Russian researchers claim to have spotted an asteroid pass narrowly above the Earth, unbeknownst to astronomers.
The asteroid was reported to be similar in size to that which spectacularly exploded above Chelyabinsk in February, injuring 1,500 people.
Vladimir Lipunov of the Moscow State University and the Sternberg Astronomical Institute said that the asteroid was 15-metres wide and moving at 16km per second when it was spotted hours before passing within the orbit of geostationary satellites.
Lipunov reportedly told RT.com: "[the asteroid] was discovered on Friday night by our station near Lake Baikal and nine hours later it flew within 11,300km of the Earth’s surface".
Had the asteroid entered Earth's atmosphere above a populated area, it is possible it could have caused significant damage - though it is not big enough to present a major hazard.
The RIA Novosti news agency said that Lipunov and his team had told the International Astronomical Union about the find but said it had not been confirmed.
Without independent confirmation, it is difficult to say for sure if the asteroid is what Lipunov's team say it is - but it would not be all that unusual.

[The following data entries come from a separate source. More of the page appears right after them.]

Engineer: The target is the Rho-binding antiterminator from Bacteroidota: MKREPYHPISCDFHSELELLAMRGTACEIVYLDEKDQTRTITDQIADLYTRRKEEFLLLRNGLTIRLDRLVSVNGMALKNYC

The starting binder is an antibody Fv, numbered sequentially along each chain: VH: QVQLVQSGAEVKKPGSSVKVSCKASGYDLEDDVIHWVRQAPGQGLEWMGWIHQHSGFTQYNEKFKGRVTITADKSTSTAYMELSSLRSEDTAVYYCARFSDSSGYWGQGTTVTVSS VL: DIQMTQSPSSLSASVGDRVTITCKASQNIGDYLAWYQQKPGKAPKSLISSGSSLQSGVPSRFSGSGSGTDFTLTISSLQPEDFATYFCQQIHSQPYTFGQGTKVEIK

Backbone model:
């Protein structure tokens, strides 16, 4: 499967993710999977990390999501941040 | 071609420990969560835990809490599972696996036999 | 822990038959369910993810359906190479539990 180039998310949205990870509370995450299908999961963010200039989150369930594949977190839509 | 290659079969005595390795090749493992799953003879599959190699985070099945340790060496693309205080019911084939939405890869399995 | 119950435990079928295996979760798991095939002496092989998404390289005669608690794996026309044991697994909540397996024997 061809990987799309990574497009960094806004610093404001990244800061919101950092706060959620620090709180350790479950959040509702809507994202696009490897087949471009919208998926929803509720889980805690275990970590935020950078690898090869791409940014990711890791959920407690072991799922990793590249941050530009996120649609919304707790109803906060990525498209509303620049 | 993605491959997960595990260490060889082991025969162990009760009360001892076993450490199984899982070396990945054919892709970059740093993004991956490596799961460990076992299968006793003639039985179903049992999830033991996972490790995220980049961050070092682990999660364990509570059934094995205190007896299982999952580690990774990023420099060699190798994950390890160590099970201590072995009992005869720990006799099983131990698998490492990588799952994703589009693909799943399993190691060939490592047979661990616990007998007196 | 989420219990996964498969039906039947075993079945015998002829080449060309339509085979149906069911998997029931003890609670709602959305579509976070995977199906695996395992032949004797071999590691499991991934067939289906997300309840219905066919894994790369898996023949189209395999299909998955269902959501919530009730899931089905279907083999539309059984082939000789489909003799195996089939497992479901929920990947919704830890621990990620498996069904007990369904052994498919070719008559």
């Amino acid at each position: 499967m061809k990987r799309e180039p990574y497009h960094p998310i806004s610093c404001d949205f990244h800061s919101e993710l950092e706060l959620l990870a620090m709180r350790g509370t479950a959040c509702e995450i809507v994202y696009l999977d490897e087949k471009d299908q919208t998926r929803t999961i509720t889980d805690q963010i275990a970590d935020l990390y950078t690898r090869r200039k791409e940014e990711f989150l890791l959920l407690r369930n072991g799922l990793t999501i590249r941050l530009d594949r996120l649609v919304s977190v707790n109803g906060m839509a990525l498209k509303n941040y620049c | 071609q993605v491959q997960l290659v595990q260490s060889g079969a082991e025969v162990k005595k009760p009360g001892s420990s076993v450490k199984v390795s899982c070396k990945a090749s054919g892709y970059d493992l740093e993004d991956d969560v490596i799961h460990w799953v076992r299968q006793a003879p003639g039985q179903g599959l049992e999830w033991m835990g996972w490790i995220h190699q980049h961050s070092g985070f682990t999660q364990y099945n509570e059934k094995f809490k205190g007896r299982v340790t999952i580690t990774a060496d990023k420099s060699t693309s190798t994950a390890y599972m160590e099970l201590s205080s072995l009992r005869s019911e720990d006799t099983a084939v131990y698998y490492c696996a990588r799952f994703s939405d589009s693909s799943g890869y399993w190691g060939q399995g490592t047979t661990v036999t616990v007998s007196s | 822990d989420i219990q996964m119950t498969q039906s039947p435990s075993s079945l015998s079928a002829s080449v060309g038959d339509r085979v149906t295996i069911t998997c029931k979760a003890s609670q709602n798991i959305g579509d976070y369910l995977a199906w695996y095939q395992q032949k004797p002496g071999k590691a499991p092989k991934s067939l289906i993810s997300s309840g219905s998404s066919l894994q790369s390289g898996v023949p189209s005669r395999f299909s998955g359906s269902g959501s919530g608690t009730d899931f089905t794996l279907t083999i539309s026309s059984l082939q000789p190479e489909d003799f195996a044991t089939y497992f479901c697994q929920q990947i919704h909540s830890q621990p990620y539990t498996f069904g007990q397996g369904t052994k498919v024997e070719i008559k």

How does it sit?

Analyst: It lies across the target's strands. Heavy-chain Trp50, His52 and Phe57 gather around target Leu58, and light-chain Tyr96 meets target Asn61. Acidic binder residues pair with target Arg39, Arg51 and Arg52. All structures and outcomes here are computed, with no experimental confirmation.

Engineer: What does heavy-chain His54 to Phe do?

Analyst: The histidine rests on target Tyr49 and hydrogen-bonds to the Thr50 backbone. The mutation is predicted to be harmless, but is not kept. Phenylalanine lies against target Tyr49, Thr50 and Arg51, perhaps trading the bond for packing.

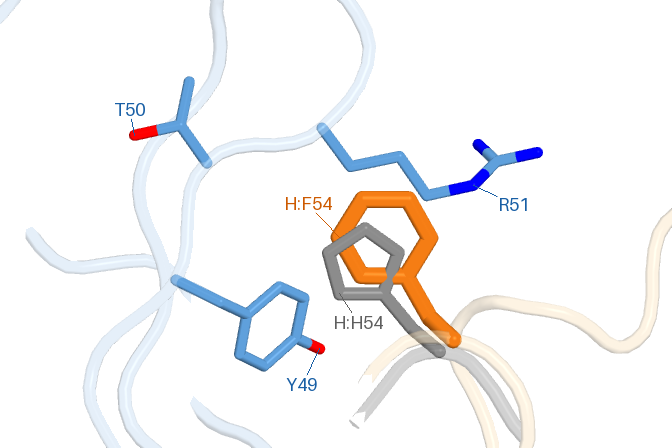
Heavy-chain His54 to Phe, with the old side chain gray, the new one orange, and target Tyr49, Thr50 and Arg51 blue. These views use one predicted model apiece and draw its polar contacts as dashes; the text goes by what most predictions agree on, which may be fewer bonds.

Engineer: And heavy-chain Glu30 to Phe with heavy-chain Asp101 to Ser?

Both Nasa and the European Space Agency are among those who run programs searching for near-Earth asteroids which could present a danger to Earth.
But with more than 600,000 known asteroids currently in our solar system (of which 10,000 are classed 'near Earth') and many more lying unseen, it is impossible with currently technology and funding to accurately track each of them - let alone come up with an emergency plan to deflect a dangerous object off-course.